By now, the terrace is becoming busier with what a local wag likes to call the summer League of Nations: British, Germans, and Dutch escaping from the gray chill of the northern summer; Parisians seeing how the southern half lives; and, in recent years, orderly groups of Japanese and Chinese. These latter visitors can be seen drifting down the main street of the village in docile pairs, talking quietly—so quietly, in fact, that it prompts some café regulars to wonder whether noisy people actually exist on the other side of the world.
And so the ebb and flow of village life continues throughout the morning until the street suddenly becomes less crowded and the café tables overflow with lunchtime diners. The level of chatter rises, and the waitresses perform miracles of balance as they wriggle among the tables, their trays loaded with bottles, glasses, platefuls of the plat du jour, and whatever can be cooked on the indoor barbecue. A favorite dish is figatelli, the rich and wonderfully tasty Corsican pork sausage, served with a large baked potato and guaranteed to get you through the afternoon.
By about three, the café terrace is once again sleepy and sparsely populat
ed. Some customers have gone to answer the call of the siesta; others are up to their necks in the cool water of their pool. The café waitresses breathe a sigh of relief, and Laure, finally, can have a late lunch.
But quiet though the afternoon may be, it is often the preferred time for some highly personal activity as Laure becomes a one-woman advice center for those with problems. These will vary enormously: a dispute with the neighbors; an ill-advised affair; a grasping bank manager; a doctor who doesn’t seem to care; a son with adolescent traumas; a daughter struggling with early womanhood; and, inevitably, those minor ailments that the French take such pleasure in discussing. All of these are listened to intently, and Laure’s opinion is given when asked for. But advice is by no means the only part of the service offered. By far the most appreciated benefit of these consultations is that they provide a sympathetic audience and a measure of comfort for those who are going through difficulties. It’s not all that different from a visit to a psychiatrist, except that you’re more likely to get a glass of wine than a bill.
In Provence, there is a dramatic difference between the sweltering, hectic days of summer and the quiet, icy, almost deserted weeks of winter. This is the annual problem faced by the café’s personnel director, who is, once again, Laure.
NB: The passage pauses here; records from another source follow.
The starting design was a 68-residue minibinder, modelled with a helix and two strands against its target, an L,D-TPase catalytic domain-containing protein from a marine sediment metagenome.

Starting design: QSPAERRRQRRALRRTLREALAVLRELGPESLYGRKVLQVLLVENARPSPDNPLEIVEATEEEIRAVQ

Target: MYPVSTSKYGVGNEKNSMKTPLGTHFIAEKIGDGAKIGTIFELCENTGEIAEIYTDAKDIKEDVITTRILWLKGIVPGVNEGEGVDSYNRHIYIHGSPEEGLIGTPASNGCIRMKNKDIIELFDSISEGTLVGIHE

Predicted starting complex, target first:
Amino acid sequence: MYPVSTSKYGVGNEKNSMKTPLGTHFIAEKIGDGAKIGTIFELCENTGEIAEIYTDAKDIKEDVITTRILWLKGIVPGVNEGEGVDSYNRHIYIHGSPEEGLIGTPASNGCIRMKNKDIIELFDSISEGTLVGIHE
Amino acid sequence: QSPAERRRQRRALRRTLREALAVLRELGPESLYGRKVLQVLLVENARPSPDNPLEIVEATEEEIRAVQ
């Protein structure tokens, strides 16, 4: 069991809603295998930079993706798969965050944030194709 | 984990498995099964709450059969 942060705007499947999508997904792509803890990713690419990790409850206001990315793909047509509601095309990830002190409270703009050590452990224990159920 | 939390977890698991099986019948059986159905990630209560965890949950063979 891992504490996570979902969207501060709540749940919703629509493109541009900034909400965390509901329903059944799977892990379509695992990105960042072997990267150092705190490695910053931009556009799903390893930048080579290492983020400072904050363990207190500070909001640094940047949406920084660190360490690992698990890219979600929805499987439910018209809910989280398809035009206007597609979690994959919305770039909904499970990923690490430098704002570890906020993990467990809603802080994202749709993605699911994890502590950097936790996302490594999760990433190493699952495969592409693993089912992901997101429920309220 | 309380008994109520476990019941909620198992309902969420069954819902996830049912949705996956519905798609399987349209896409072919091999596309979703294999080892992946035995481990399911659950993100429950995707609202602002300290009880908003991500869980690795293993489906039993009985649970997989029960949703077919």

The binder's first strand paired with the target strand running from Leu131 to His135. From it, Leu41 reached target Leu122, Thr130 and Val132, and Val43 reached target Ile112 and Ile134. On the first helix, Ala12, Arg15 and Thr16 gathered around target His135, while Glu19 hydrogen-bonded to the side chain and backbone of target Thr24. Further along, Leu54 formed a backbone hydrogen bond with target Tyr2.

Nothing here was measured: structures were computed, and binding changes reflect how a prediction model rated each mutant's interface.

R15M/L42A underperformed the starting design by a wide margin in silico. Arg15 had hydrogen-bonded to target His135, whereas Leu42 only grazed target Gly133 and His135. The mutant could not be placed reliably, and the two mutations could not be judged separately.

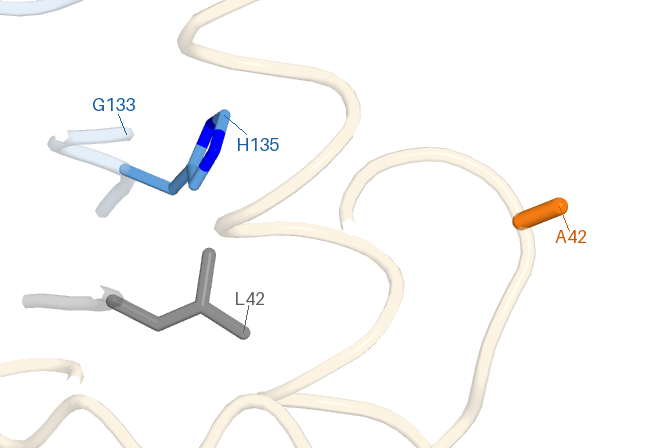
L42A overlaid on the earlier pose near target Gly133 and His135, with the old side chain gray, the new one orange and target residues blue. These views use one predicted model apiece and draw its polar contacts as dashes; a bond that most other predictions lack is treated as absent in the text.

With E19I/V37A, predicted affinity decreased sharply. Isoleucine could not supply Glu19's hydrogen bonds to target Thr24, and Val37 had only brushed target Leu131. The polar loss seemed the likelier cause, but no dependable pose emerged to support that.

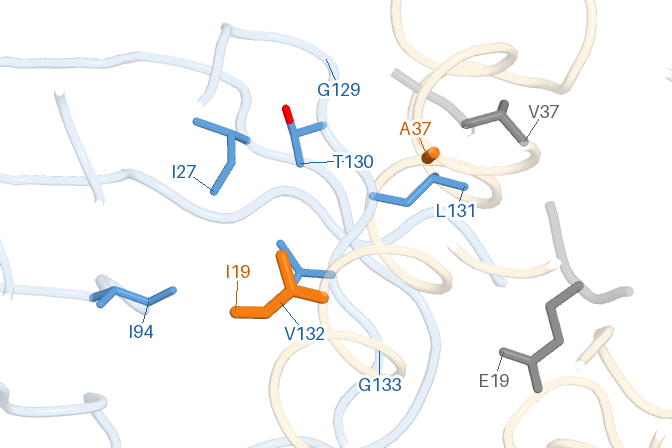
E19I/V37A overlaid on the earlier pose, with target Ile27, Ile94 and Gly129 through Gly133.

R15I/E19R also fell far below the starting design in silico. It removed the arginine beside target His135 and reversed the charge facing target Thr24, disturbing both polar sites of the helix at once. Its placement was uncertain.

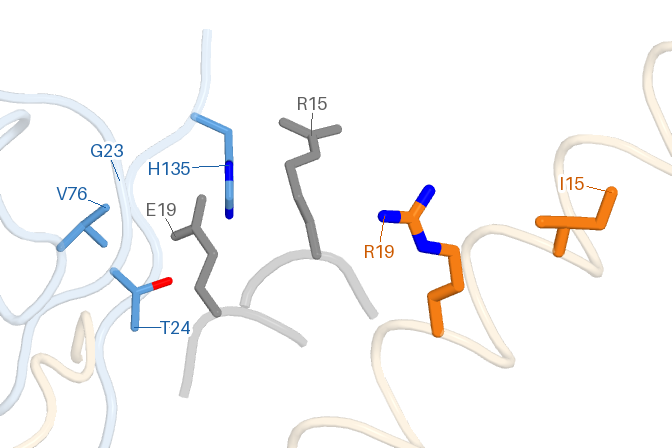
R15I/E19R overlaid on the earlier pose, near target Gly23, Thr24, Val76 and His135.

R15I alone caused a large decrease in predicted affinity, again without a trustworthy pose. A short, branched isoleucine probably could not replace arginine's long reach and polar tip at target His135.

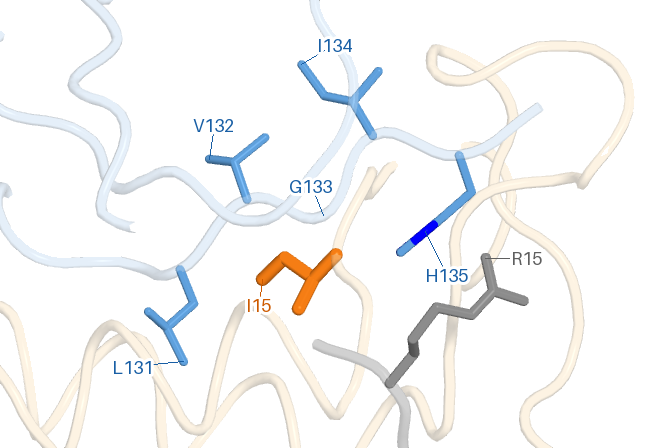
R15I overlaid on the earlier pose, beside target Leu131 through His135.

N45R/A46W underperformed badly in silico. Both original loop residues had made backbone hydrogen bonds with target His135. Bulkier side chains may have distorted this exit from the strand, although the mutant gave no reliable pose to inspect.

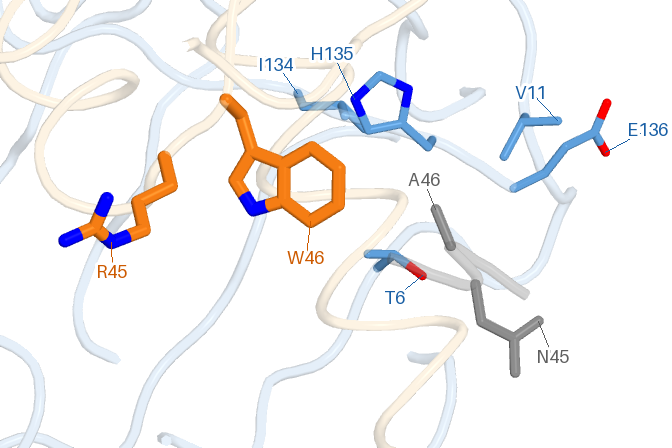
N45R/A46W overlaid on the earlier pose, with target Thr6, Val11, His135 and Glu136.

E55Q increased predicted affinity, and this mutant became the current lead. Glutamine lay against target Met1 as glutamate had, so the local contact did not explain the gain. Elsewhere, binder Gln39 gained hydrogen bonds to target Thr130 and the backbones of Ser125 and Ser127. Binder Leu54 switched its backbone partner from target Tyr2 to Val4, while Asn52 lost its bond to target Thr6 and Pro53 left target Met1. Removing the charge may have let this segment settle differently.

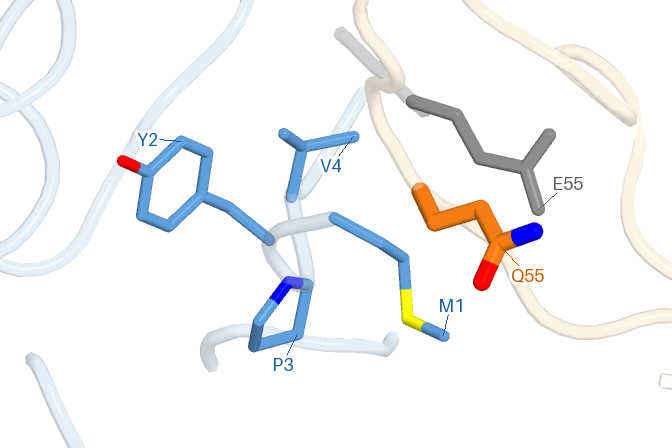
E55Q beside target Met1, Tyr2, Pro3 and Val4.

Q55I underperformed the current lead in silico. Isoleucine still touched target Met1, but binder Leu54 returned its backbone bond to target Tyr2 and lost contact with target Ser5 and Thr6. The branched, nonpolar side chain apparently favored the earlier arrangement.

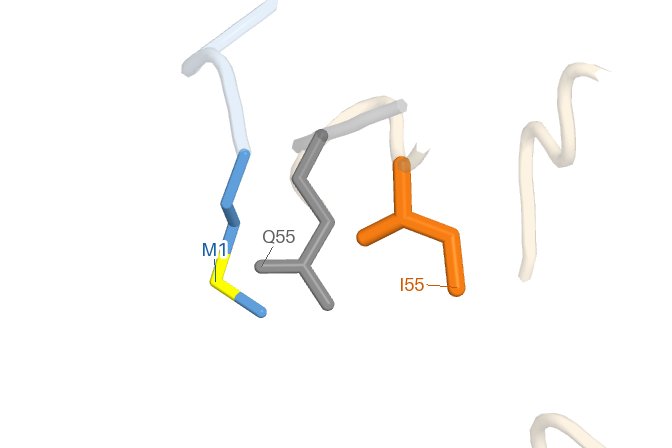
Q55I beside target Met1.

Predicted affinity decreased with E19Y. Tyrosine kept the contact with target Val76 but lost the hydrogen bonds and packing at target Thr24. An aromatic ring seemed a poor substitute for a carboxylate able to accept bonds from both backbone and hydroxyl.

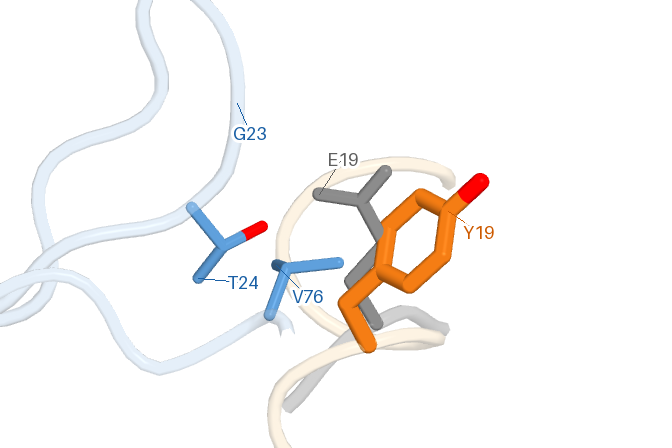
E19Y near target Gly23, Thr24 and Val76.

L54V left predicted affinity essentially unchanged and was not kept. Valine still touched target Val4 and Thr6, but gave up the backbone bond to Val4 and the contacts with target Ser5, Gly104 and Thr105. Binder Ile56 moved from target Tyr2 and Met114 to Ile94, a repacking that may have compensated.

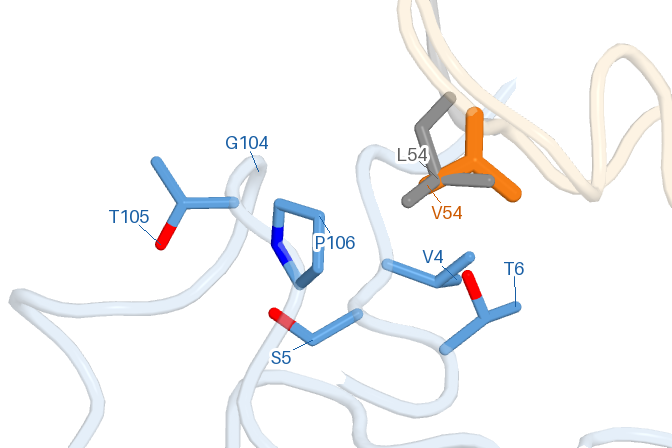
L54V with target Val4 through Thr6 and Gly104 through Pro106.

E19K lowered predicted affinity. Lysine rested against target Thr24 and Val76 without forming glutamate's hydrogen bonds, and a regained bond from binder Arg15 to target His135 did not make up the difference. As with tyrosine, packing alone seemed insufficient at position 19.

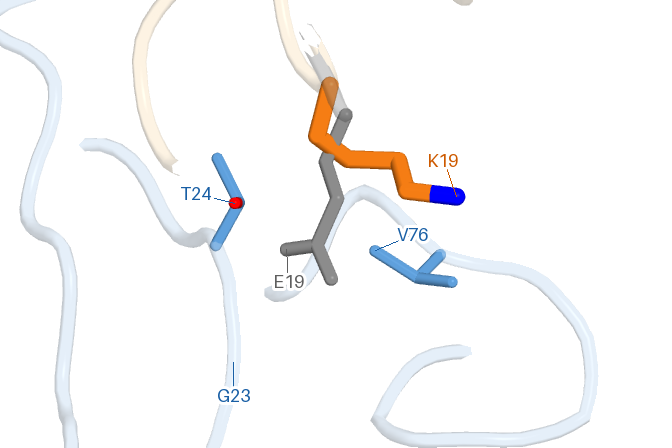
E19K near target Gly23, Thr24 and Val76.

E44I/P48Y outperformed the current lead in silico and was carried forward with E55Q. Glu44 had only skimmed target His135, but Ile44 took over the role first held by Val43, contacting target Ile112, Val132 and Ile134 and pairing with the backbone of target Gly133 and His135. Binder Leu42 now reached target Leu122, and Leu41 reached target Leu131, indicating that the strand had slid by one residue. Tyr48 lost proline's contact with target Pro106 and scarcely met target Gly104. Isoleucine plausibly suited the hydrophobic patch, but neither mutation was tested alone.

In the winter, she can count on her husband to lend a hand when he’s not pruning in the vineyard, and she has Annie, her permanent treasure, a local girl who has worked at the café since she was a teenager some years ago. But in the summer, this is not enough. Four or five more are needed to cope with the crowds.
Luckily, there are always plenty of students on vacation looking for some pocket money, and in the high season it is not unknown for your coffee to be served to you by a young woman on the brink of a degree in applied physics. But as willing as these summer recruits are, they have a lot to learn about essential café procedures. This is where Annie is invaluable, and this is when part of the terrace turns into her classroom, where she can pass on what she has learned over the years of active café duty. She runs a tight class, helped by a sharp eye for detail and the disposition of a sergeant-major.